Starting at the line that contains "R48Q changes the" and stopping at the line that contains "## The target's Y52 and V48", restate each line of the records below exactly. Omit the pictures.

>>>>>

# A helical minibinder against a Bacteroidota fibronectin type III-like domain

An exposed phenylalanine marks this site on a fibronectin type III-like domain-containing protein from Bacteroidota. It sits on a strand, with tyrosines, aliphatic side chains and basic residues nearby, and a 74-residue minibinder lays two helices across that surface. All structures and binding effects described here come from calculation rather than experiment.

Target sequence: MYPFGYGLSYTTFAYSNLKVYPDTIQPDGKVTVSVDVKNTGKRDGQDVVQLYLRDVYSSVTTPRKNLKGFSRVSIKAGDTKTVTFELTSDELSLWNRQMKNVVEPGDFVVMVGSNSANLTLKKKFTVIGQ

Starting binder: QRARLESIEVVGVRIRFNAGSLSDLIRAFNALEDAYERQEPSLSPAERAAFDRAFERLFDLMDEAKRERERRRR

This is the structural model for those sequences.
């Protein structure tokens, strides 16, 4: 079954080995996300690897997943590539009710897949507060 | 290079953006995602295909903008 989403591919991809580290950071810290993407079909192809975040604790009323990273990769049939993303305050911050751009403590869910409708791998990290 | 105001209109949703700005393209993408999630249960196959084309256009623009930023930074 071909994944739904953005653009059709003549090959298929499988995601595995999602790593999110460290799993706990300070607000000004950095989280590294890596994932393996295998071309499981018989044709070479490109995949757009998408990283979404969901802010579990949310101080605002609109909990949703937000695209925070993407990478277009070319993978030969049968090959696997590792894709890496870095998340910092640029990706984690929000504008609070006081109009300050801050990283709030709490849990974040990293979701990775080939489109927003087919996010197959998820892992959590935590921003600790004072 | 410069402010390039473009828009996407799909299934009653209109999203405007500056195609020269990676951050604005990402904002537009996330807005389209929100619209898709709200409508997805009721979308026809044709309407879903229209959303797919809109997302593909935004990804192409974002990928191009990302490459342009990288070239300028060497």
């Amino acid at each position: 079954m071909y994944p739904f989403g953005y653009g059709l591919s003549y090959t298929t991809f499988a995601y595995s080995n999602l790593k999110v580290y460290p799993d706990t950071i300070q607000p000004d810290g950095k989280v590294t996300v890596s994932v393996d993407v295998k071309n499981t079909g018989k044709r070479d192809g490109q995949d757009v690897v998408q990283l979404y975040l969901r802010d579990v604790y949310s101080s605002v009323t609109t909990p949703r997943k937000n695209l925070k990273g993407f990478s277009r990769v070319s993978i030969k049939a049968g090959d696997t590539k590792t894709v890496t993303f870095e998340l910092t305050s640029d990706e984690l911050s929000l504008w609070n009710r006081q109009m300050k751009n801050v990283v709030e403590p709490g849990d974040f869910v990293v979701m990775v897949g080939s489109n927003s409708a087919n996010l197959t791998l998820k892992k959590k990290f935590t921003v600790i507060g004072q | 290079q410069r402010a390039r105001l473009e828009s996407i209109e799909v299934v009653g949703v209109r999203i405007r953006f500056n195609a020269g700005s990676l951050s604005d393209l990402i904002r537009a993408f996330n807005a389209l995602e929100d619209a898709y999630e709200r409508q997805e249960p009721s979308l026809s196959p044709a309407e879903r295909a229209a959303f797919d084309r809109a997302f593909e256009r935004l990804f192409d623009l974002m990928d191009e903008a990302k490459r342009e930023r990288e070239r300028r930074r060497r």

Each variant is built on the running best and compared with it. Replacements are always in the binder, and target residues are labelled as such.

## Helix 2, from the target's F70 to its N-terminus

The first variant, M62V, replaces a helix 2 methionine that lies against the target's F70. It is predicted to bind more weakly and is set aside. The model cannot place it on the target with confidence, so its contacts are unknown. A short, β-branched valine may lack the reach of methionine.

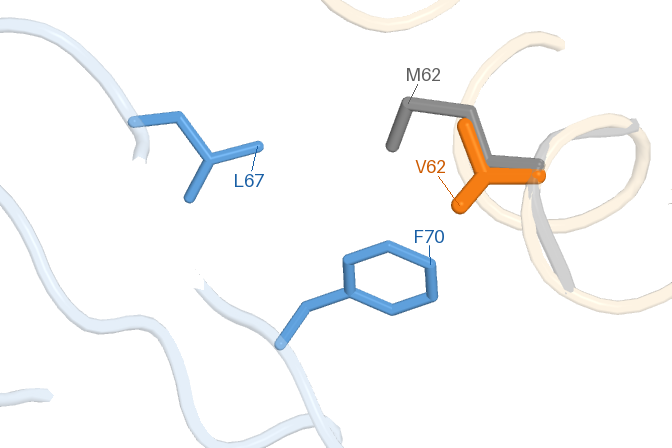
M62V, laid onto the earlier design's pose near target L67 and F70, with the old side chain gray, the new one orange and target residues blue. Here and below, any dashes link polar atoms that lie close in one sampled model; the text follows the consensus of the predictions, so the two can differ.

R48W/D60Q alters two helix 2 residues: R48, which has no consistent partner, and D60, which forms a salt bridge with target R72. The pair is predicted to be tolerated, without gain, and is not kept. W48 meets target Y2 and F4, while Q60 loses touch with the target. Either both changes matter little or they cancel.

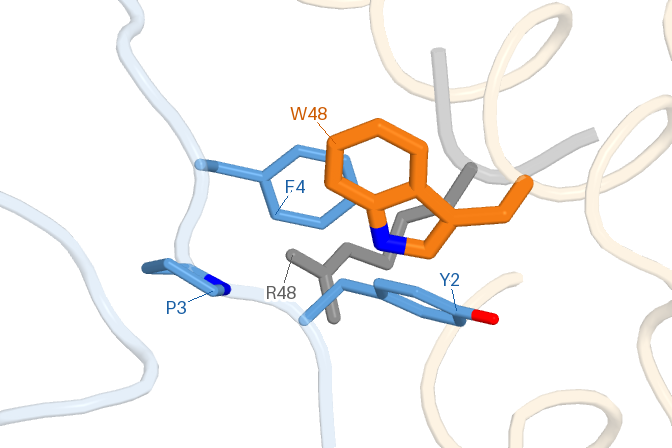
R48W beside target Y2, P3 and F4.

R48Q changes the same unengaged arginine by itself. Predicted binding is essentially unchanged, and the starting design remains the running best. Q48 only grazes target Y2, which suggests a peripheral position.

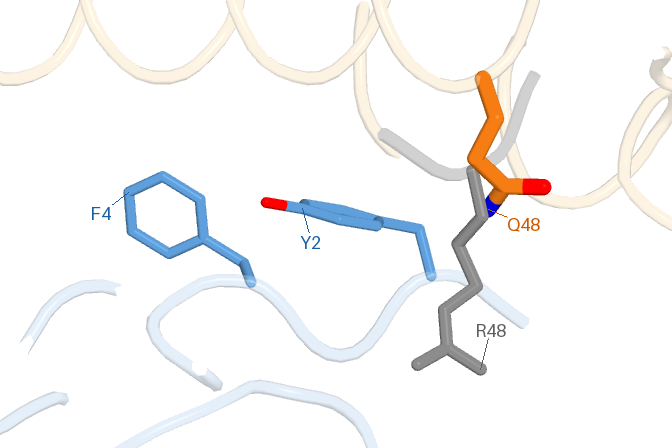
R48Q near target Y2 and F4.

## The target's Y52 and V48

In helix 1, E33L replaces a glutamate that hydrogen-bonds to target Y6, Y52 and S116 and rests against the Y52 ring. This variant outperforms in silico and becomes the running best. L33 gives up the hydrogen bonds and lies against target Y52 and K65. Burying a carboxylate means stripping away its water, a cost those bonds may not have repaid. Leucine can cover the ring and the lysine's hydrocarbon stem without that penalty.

<<<<<

__SOLUTION__
R48Q changes the same unengaged arginine by itself. Predicted binding is essentially unchanged, and the starting design remains the running best. Q48 only grazes target Y2, which suggests a peripheral position.

R48Q near target Y2 and F4.

## The target's Y52 and V48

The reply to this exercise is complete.